_Task to carry out_. Reproduce the records that follow without alteration, apart from removing the pictures.

_Data for this task_.
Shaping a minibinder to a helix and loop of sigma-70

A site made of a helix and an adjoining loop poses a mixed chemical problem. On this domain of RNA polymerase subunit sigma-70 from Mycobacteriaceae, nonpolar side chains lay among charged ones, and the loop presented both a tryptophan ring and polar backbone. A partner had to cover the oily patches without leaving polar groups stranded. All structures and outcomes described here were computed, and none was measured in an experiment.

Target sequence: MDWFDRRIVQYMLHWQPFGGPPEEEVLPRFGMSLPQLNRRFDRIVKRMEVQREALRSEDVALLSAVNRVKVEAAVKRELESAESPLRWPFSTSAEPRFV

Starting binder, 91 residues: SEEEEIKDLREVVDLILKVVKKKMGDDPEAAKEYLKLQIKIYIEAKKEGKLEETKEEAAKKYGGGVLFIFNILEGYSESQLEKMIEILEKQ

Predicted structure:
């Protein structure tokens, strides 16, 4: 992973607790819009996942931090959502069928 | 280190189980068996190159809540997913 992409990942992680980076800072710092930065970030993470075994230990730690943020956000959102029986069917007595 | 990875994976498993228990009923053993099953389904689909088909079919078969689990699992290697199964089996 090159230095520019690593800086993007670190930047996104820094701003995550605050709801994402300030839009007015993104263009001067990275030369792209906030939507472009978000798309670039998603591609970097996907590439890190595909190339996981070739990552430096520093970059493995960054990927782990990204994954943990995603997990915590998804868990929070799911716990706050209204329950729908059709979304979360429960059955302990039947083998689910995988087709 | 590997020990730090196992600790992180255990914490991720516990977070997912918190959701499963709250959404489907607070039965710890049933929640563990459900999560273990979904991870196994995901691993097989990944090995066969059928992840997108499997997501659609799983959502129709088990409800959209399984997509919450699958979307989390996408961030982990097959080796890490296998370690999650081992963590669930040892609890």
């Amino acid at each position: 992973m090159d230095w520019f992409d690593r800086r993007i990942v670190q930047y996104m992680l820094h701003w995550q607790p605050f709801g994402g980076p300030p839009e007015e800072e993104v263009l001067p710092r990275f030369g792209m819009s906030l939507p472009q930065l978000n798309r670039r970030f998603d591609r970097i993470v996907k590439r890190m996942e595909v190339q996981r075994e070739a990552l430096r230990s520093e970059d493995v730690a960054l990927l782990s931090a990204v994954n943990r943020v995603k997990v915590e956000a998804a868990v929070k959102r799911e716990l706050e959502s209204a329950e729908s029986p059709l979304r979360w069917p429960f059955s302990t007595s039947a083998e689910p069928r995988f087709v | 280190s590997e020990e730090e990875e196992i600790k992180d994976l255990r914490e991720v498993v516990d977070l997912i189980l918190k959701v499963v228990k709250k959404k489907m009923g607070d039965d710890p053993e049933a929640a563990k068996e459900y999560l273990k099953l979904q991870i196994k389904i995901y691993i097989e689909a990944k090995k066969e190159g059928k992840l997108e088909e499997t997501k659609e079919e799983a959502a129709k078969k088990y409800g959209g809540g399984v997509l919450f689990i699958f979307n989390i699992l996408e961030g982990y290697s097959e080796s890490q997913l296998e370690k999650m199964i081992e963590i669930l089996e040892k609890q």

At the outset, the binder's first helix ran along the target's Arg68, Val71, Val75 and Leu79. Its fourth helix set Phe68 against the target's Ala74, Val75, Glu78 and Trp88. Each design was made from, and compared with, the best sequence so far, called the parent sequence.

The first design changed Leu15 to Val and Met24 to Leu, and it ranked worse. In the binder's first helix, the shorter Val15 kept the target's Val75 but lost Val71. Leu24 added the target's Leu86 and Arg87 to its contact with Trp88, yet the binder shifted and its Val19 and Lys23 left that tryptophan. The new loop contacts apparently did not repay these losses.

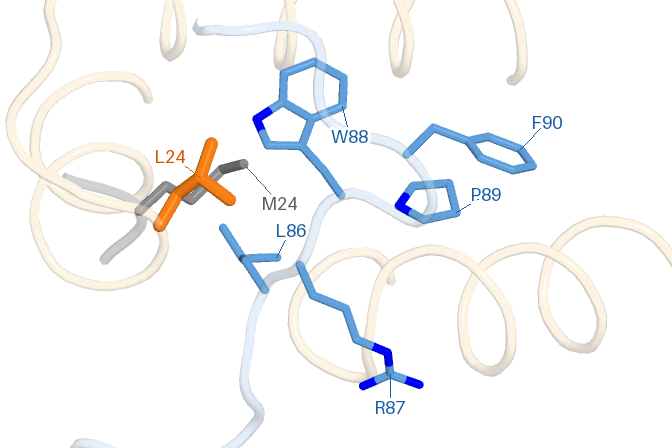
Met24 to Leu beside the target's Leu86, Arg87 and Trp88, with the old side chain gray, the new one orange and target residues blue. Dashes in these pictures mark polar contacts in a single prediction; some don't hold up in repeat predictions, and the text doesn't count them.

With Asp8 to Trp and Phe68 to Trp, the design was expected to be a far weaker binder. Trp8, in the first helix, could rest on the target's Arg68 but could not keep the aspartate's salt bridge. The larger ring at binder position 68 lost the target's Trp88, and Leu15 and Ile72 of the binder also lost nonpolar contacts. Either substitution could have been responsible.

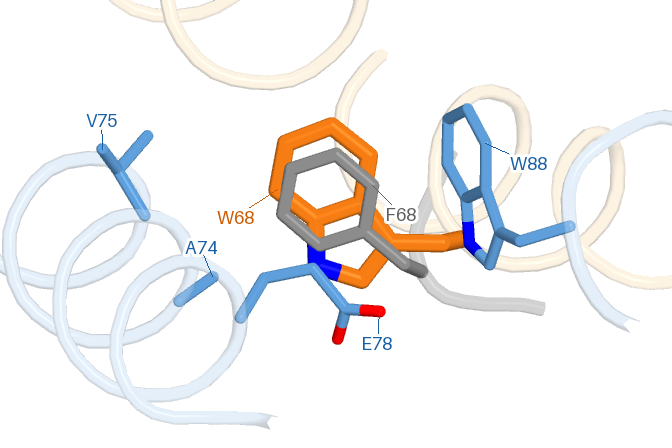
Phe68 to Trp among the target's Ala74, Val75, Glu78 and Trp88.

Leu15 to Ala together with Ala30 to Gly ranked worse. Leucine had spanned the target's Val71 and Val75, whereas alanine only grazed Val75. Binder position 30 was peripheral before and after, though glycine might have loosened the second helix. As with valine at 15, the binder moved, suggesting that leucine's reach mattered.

_Answer box_.
Shaping a minibinder to a helix and loop of sigma-70

A site made of a helix and an adjoining loop poses a mixed chemical problem. On this domain of RNA polymerase subunit sigma-70 from Mycobacteriaceae, nonpolar side chains lay among charged ones, and the loop presented both a tryptophan ring and polar backbone. A partner had to cover the oily patches without leaving polar groups stranded. All structures and outcomes described here were computed, and none was measured in an experiment.

Target sequence: MDWFDRRIVQYMLHWQPFGGPPEEEVLPRFGMSLPQLNRRFDRIVKRMEVQREALRSEDVALLSAVNRVKVEAAVKRELESAESPLRWPFSTSAEPRFV

Starting binder, 91 residues: SEEEEIKDLREVVDLILKVVKKKMGDDPEAAKEYLKLQIKIYIEAKKEGKLEETKEEAAKKYGGGVLFIFNILEGYSESQLEKMIEILEKQ

Predicted structure:
């Protein structure tokens, strides 16, 4: 992973607790819009996942931090959502069928 | 280190189980068996190159809540997913 992409990942992680980076800072710092930065970030993470075994230990730690943020956000959102029986069917007595 | 990875994976498993228990009923053993099953389904689909088909079919078969689990699992290697199964089996 090159230095520019690593800086993007670190930047996104820094701003995550605050709801994402300030839009007015993104263009001067990275030369792209906030939507472009978000798309670039998603591609970097996907590439890190595909190339996981070739990552430096520093970059493995960054990927782990990204994954943990995603997990915590998804868990929070799911716990706050209204329950729908059709979304979360429960059955302990039947083998689910995988087709 | 590997020990730090196992600790992180255990914490991720516990977070997912918190959701499963709250959404489907607070039965710890049933929640563990459900999560273990979904991870196994995901691993097989990944090995066969059928992840997108499997997501659609799983959502129709088990409800959209399984997509919450699958979307989390996408961030982990097959080796890490296998370690999650081992963590669930040892609890």
């Amino acid at each position: 992973m090159d230095w520019f992409d690593r800086r993007i990942v670190q930047y996104m992680l820094h701003w995550q607790p605050f709801g994402g980076p300030p839009e007015e800072e993104v263009l001067p710092r990275f030369g792209m819009s906030l939507p472009q930065l978000n798309r670039r970030f998603d591609r970097i993470v996907k590439r890190m996942e595909v190339q996981r075994e070739a990552l430096r230990s520093e970059d493995v730690a960054l990927l782990s931090a990204v994954n943990r943020v995603k997990v915590e956000a998804a868990v929070k959102r799911e716990l706050e959502s209204a329950e729908s029986p059709l979304r979360w069917p429960f059955s302990t007595s039947a083998e689910p069928r995988f087709v | 280190s590997e020990e730090e990875e196992i600790k992180d994976l255990r914490e991720v498993v516990d977070l997912i189980l918190k959701v499963v228990k709250k959404k489907m009923g607070d039965d710890p053993e049933a929640a563990k068996e459900y999560l273990k099953l979904q991870i196994k389904i995901y691993i097989e689909a990944k090995k066969e190159g059928k992840l997108e088909e499997t997501k659609e079919e799983a959502a129709k078969k088990y409800g959209g809540g399984v997509l919450f689990i699958f979307n989390i699992l996408e961030g982990y290697s097959e080796s890490q997913l296998e370690k999650m199964i081992e963590i669930l089996e040892k609890q």

At the outset, the binder's first helix ran along the target's Arg68, Val71, Val75 and Leu79. Its fourth helix set Phe68 against the target's Ala74, Val75, Glu78 and Trp88. Each design was made from, and compared with, the best sequence so far, called the parent sequence.

The first design changed Leu15 to Val and Met24 to Leu, and it ranked worse. In the binder's first helix, the shorter Val15 kept the target's Val75 but lost Val71. Leu24 added the target's Leu86 and Arg87 to its contact with Trp88, yet the binder shifted and its Val19 and Lys23 left that tryptophan. The new loop contacts apparently did not repay these losses.

Met24 to Leu beside the target's Leu86, Arg87 and Trp88, with the old side chain gray, the new one orange and target residues blue. Dashes in these pictures mark polar contacts in a single prediction; some don't hold up in repeat predictions, and the text doesn't count them.

With Asp8 to Trp and Phe68 to Trp, the design was expected to be a far weaker binder. Trp8, in the first helix, could rest on the target's Arg68 but could not keep the aspartate's salt bridge. The larger ring at binder position 68 lost the target's Trp88, and Leu15 and Ile72 of the binder also lost nonpolar contacts. Either substitution could have been responsible.

Phe68 to Trp among the target's Ala74, Val75, Glu78 and Trp88.

Leu15 to Ala together with Ala30 to Gly ranked worse. Leucine had spanned the target's Val71 and Val75, whereas alanine only grazed Val75. Binder position 30 was peripheral before and after, though glycine might have loosened the second helix. As with valine at 15, the binder moved, suggesting that leucine's reach mattered.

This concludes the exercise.